Anyway, has the whole of the political left acquiescently thrown in its hand, as Jacoby seems dolefully to consider? What of the Brazilian landless movement, French working-class militancy, the student anti-sweatshop agitation in the United States, anarchistic anti-capitalism and a good deal else? When Jacoby envisages the whole of the left as having shifted spinelessly over from revolutionary socialism to postmodern pluralism, he is thinking for the most part, with postmodern parochialism, of his own society. The cultural turn is not, to be sure, peculiarly American; but it has certainly been more dominant and doctrinal there than among, say, the Indonesian or South African left. And if the left is on the back foot, is this simply, as Jacoby seems to imply, because it has cravenly lost its nerve? The End of Utopia, in a familiar nitty-gritty, cut-the-crap North American style, is full of a mutedly macho discourse of ‘soapy’ liberals, ‘genteel’ waffling, ‘chalky’ language and ‘toothless’ concepts, by all of which the ‘bone and muscle’ of a more virile left has been fatally infected. But the left is not just in retreat because it has lost its manhood. It is in disarray because—for example—it is not sure whether democratic, participatory economic planning really would be workable, or whether some form of market would not be necessary instead. This is not just a matter of formerly steel-hard comrades going all soggy; it is a question of genuine problems of socialist construction which Jacoby’s book passes over. These, to be sure, are not its concern; but the upshot is an unduly moralistic portrait of the treason of the clerks, and a non-materialist account of the difficulties of materialism. The problem would seem to come down to a loss of ‘vision’—a category which, in the United States, is dangerously contaminated by the idealist rhetoric of everyday politics: the crisis of the left, a Vision Thing.
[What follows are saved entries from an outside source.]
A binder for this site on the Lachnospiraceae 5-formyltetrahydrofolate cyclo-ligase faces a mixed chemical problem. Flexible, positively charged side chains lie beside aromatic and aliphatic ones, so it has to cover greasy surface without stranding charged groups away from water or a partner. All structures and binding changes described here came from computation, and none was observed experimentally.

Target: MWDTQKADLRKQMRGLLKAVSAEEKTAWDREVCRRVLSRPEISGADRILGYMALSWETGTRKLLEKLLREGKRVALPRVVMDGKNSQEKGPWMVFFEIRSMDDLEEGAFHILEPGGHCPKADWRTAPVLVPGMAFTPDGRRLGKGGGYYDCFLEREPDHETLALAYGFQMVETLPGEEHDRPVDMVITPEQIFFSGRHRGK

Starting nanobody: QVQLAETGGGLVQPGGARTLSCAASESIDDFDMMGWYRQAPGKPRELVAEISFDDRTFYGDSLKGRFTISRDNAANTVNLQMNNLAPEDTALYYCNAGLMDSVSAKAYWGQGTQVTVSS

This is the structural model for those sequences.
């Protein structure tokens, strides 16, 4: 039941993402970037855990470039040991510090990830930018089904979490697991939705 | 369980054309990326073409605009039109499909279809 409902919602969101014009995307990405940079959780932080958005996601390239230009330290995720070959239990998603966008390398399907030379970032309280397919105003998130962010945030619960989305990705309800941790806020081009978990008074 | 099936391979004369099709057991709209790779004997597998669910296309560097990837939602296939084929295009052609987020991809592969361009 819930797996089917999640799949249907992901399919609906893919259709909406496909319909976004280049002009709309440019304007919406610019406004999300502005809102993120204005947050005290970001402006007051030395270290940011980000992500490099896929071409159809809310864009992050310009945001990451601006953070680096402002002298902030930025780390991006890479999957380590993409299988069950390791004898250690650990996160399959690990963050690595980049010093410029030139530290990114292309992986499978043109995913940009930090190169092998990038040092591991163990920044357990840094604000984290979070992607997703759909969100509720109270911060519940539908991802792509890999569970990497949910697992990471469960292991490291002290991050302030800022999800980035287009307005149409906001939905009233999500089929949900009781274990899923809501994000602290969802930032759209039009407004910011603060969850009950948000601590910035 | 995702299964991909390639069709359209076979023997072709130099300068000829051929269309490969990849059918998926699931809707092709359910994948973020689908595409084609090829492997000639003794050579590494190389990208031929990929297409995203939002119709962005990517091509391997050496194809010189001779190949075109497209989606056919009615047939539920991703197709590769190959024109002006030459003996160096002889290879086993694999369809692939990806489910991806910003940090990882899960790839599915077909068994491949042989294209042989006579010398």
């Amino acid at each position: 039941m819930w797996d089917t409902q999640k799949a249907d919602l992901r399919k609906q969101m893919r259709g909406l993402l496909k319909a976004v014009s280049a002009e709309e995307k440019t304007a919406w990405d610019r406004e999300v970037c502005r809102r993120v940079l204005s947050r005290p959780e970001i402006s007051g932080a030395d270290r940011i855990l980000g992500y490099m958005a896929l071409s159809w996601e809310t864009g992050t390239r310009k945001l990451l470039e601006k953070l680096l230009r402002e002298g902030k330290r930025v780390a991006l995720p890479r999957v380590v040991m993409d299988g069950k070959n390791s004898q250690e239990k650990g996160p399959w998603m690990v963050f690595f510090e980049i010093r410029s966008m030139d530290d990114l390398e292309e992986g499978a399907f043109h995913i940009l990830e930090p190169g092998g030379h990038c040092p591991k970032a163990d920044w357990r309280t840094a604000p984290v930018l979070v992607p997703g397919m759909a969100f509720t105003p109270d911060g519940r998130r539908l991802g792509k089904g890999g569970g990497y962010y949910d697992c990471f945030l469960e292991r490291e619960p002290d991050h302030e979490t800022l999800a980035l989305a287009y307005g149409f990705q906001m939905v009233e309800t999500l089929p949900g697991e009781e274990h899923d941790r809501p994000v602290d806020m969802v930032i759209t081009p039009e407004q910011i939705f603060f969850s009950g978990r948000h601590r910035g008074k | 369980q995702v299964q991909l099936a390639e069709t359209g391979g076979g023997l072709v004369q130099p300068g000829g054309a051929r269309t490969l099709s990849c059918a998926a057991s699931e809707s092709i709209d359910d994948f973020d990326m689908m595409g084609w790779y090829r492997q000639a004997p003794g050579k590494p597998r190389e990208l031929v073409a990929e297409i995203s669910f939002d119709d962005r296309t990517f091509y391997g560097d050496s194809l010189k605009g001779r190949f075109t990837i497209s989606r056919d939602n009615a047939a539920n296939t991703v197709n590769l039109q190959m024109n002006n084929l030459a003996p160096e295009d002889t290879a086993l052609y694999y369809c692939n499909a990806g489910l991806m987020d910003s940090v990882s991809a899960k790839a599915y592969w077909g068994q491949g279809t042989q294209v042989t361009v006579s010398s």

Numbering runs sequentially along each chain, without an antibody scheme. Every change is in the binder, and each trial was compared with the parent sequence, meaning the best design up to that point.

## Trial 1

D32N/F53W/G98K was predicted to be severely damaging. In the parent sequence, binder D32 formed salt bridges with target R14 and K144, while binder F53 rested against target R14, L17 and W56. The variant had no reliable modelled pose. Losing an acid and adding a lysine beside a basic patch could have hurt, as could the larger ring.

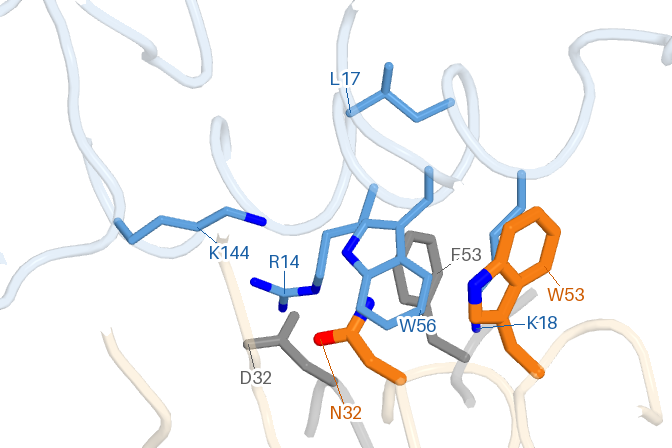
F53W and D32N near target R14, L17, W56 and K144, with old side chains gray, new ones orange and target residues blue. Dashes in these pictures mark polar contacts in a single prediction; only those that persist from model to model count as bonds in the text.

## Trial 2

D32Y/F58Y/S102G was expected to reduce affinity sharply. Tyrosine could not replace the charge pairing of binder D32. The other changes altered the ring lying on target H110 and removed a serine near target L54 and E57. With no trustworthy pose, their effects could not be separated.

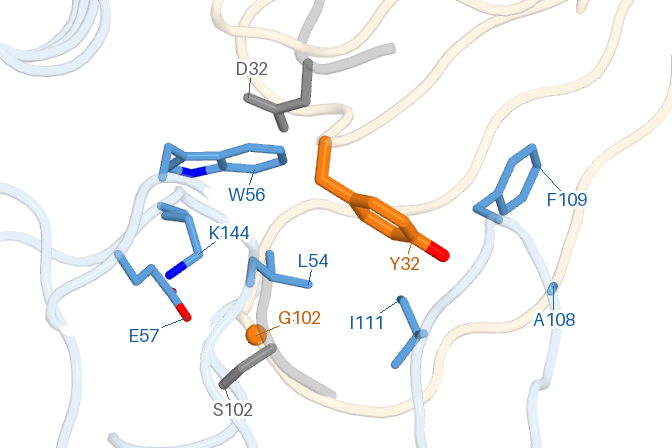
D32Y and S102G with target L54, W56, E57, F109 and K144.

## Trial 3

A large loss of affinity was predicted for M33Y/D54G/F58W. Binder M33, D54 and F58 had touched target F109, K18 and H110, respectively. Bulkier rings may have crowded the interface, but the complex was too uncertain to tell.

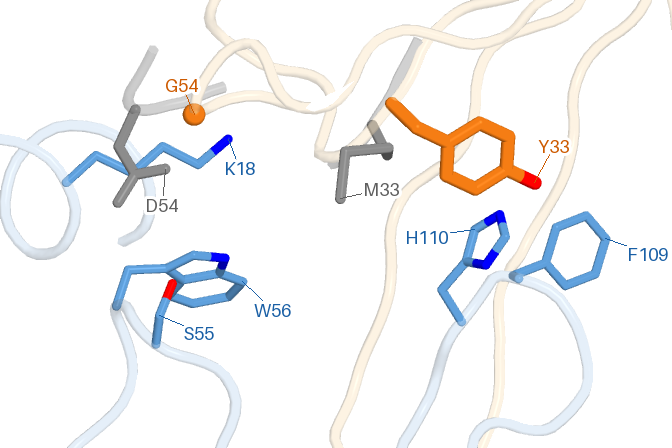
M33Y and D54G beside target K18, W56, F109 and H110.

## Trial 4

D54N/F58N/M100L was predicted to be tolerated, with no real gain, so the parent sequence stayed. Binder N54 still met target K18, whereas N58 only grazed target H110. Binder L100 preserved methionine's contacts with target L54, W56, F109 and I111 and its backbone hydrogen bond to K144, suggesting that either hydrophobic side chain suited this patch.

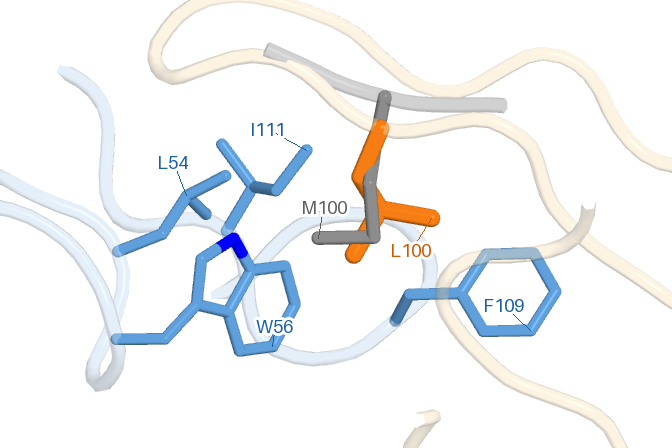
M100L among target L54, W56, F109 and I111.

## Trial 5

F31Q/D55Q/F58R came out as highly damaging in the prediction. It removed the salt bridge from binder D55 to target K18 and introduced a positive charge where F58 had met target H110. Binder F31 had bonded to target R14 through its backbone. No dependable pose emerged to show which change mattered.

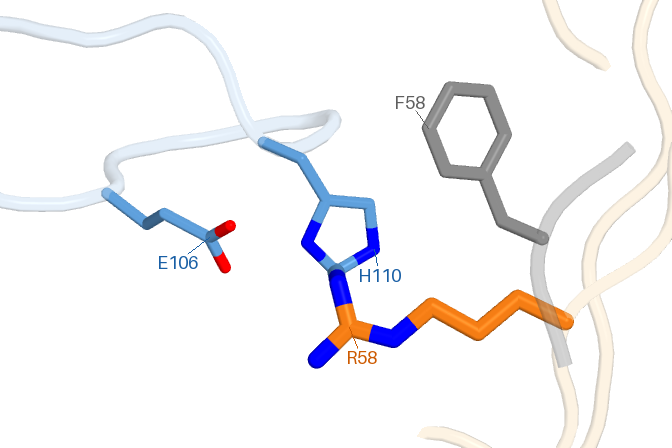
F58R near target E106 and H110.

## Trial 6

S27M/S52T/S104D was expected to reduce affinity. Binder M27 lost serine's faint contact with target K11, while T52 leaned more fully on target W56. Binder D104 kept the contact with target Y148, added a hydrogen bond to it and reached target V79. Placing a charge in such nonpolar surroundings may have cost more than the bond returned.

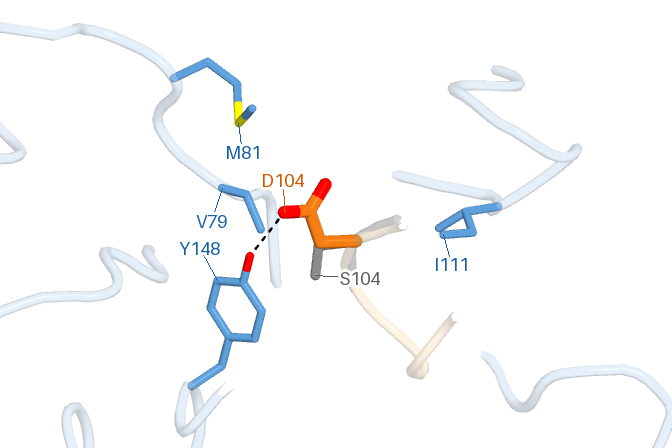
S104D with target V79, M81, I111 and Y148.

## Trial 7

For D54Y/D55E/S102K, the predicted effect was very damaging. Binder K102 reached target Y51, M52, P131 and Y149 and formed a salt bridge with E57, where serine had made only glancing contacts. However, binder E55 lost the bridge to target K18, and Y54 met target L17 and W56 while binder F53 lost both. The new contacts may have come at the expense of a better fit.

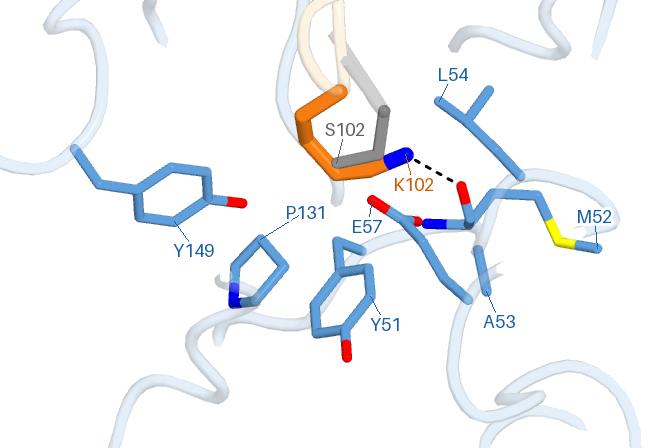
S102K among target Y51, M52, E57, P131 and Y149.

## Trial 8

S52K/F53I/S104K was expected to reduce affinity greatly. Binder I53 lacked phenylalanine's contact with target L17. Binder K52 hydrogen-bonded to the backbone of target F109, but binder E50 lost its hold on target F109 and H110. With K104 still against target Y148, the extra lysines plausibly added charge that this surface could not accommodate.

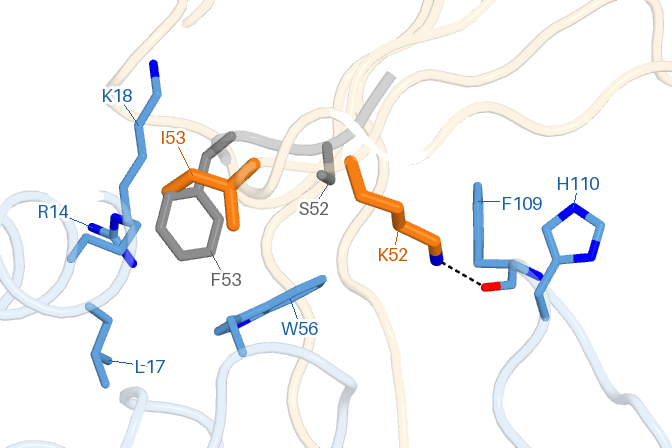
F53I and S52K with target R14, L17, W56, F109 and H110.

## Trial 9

Even so, this is an admirably brave intervention. In an enjoyably abrasive chapter on multiculturalism, Jacoby demolishes a number of postmodern myths. For multiculturalism, ‘the future looks like the present with more options’, and to the degree that culture subsumes everything, politics loses meaning. Ethnic identities in the United States are still sociologically robust, in that Jews tend to hang out with Jews and African-Americans with African-Americans, but cultural identities are hardly as well-defined, in that the cultural goals of such groups are fairly homogeneous. The USA is becoming a less rather than more multilingual society. Indeed few nations are so ruthlessly monolinguistic. Multiculturalism basically means wanting access to the social mainstream, thus ruling out groups like the Amish, who have no such desires. Fashionable denunciations of Eurocentrism assume that ‘Adolf Hitler and Anne Frank represent the same Europe’, and turn out often enough to be coded pleas for the accolade of the Establishment. Native American studies, for example, post a potent challenge to Euro-American hegemony, and so must become a fully accredited discipline with departmental status. In US academia, there seems no weighty political issue which cannot be translated into squabbles over funding. Intellectuals whose ‘marginality is more and more marginal’ trumpet their minority status. Cultural populism represents a similar political betrayal, as the honourable tradition of a Dwight Macdonald, scourge of exploitative mass culture, gives way to Lacanian essays on MTV and wide-eyed semiotic analyses of the opening credit sequence of The Cosby Show.